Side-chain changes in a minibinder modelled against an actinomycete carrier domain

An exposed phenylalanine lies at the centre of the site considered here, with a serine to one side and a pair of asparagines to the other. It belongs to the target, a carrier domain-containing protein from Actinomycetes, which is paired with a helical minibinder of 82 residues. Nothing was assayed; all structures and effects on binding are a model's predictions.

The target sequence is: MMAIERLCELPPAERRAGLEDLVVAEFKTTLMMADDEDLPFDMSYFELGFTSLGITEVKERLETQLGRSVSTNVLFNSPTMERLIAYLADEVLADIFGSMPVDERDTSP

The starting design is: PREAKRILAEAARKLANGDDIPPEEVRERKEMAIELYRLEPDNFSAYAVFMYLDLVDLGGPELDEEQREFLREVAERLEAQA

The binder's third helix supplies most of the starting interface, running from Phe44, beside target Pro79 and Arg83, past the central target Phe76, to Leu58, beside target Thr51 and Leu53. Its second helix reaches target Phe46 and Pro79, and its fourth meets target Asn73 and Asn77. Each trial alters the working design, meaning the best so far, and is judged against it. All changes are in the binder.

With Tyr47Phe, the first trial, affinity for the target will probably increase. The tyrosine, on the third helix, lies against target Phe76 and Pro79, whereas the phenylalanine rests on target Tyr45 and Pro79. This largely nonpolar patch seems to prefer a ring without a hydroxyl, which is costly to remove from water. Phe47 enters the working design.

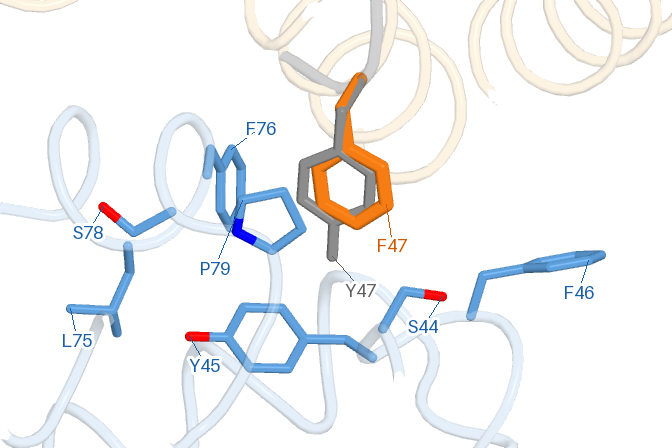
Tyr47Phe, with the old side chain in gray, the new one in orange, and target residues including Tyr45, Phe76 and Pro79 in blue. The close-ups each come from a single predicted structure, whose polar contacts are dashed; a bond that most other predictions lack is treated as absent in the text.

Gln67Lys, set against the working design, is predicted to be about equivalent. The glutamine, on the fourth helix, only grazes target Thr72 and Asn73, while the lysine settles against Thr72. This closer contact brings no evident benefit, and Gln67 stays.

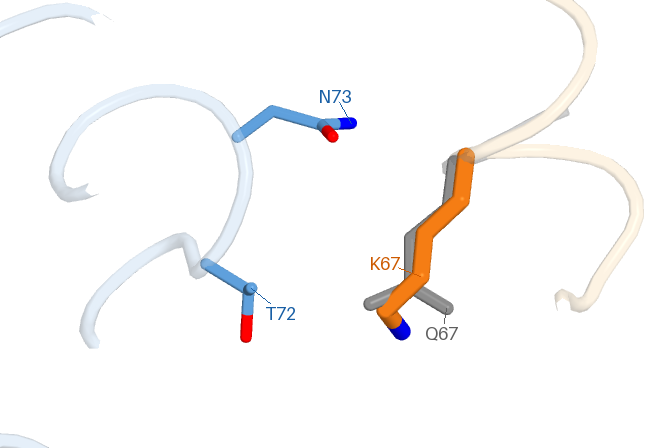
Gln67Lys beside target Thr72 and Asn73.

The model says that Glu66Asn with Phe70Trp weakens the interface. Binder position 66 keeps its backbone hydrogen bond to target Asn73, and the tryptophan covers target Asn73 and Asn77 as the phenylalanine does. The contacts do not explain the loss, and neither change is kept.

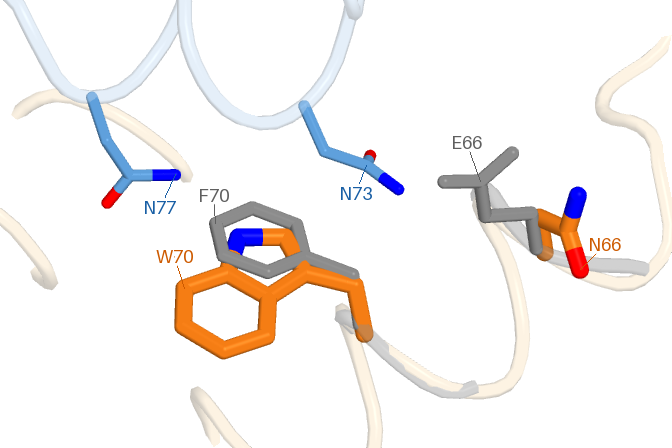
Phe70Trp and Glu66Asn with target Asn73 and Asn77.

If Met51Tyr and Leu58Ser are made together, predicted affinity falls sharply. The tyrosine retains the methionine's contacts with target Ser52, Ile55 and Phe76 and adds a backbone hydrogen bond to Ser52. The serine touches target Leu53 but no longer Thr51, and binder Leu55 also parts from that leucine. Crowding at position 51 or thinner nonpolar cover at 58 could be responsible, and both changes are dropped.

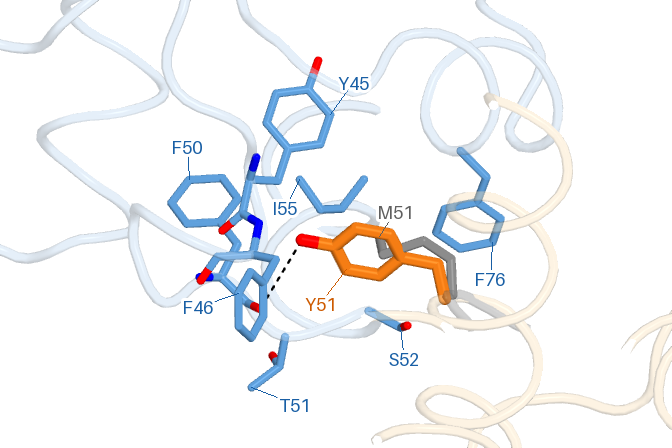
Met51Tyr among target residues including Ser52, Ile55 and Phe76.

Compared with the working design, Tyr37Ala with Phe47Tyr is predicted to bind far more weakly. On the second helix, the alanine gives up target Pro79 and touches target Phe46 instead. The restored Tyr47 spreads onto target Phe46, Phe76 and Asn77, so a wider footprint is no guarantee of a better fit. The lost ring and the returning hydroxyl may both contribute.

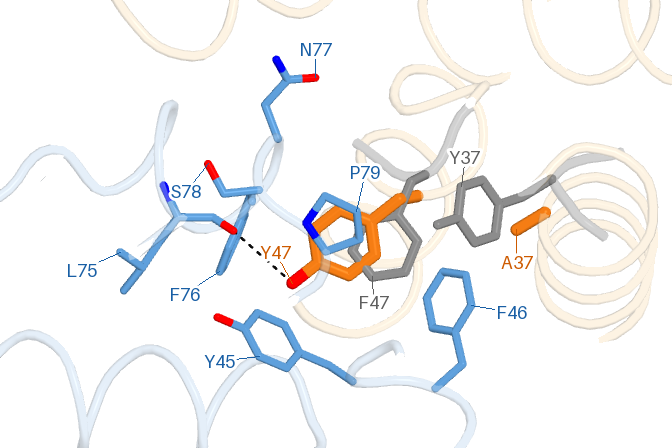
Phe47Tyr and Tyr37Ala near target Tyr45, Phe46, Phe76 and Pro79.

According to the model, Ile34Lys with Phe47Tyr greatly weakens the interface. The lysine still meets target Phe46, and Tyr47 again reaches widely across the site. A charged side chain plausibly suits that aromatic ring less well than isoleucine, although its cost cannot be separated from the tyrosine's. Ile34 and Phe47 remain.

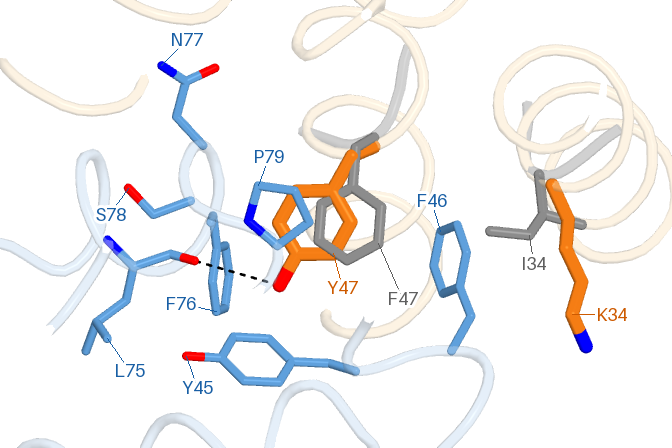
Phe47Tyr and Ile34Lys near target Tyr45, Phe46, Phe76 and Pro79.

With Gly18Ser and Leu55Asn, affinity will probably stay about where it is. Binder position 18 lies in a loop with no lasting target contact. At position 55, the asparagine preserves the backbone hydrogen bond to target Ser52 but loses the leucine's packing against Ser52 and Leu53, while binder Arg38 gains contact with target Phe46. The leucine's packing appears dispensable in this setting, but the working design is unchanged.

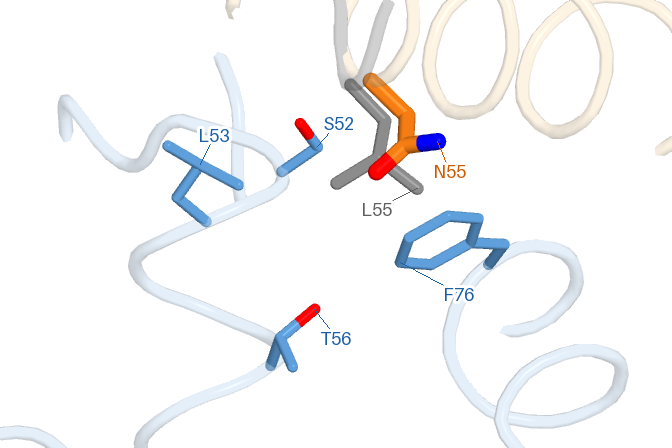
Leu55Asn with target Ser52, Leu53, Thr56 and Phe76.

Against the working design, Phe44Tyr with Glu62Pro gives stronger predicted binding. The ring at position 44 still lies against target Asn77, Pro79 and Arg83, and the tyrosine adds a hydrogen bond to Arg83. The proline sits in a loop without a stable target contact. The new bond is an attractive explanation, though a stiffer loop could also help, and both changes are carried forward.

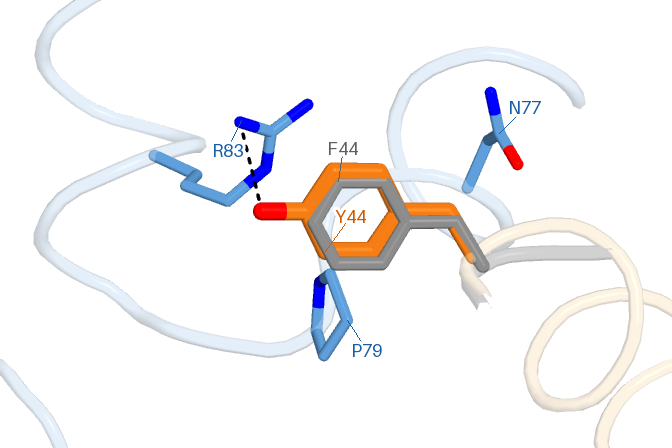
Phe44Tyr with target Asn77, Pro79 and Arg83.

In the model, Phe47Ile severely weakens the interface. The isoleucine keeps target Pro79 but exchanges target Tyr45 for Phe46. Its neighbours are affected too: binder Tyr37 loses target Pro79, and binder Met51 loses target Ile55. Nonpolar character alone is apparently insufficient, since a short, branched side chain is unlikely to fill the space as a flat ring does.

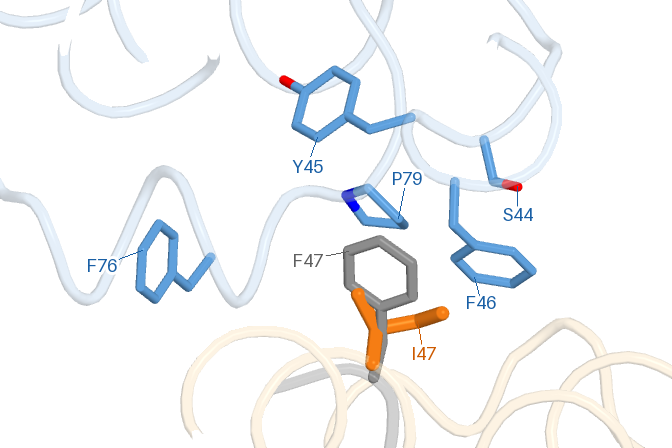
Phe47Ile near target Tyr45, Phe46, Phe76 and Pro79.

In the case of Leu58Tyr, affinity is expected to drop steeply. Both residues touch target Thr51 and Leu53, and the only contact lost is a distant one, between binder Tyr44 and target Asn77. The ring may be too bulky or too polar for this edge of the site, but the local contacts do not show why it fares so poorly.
•••
■ **Task statement**
Using the entries above, repeat exactly the lines from the one with "The binder's third" to the one with "If Met51Tyr and", both included, and leave the pictures behind.

■ **Your solution**
The binder's third helix supplies most of the starting interface, running from Phe44, beside target Pro79 and Arg83, past the central target Phe76, to Leu58, beside target Thr51 and Leu53. Its second helix reaches target Phe46 and Pro79, and its fourth meets target Asn73 and Asn77. Each trial alters the working design, meaning the best so far, and is judged against it. All changes are in the binder.

With Tyr47Phe, the first trial, affinity for the target will probably increase. The tyrosine, on the third helix, lies against target Phe76 and Pro79, whereas the phenylalanine rests on target Tyr45 and Pro79. This largely nonpolar patch seems to prefer a ring without a hydroxyl, which is costly to remove from water. Phe47 enters the working design.

Tyr47Phe, with the old side chain in gray, the new one in orange, and target residues including Tyr45, Phe76 and Pro79 in blue. The close-ups each come from a single predicted structure, whose polar contacts are dashed; a bond that most other predictions lack is treated as absent in the text.

Gln67Lys, set against the working design, is predicted to be about equivalent. The glutamine, on the fourth helix, only grazes target Thr72 and Asn73, while the lysine settles against Thr72. This closer contact brings no evident benefit, and Gln67 stays.

Gln67Lys beside target Thr72 and Asn73.

The model says that Glu66Asn with Phe70Trp weakens the interface. Binder position 66 keeps its backbone hydrogen bond to target Asn73, and the tryptophan covers target Asn73 and Asn77 as the phenylalanine does. The contacts do not explain the loss, and neither change is kept.

Phe70Trp and Glu66Asn with target Asn73 and Asn77.

If Met51Tyr and Leu58Ser are made together, predicted affinity falls sharply. The tyrosine retains the methionine's contacts with target Ser52, Ile55 and Phe76 and adds a backbone hydrogen bond to Ser52. The serine touches target Leu53 but no longer Thr51, and binder Leu55 also parts from that leucine. Crowding at position 51 or thinner nonpolar cover at 58 could be responsible, and both changes are dropped.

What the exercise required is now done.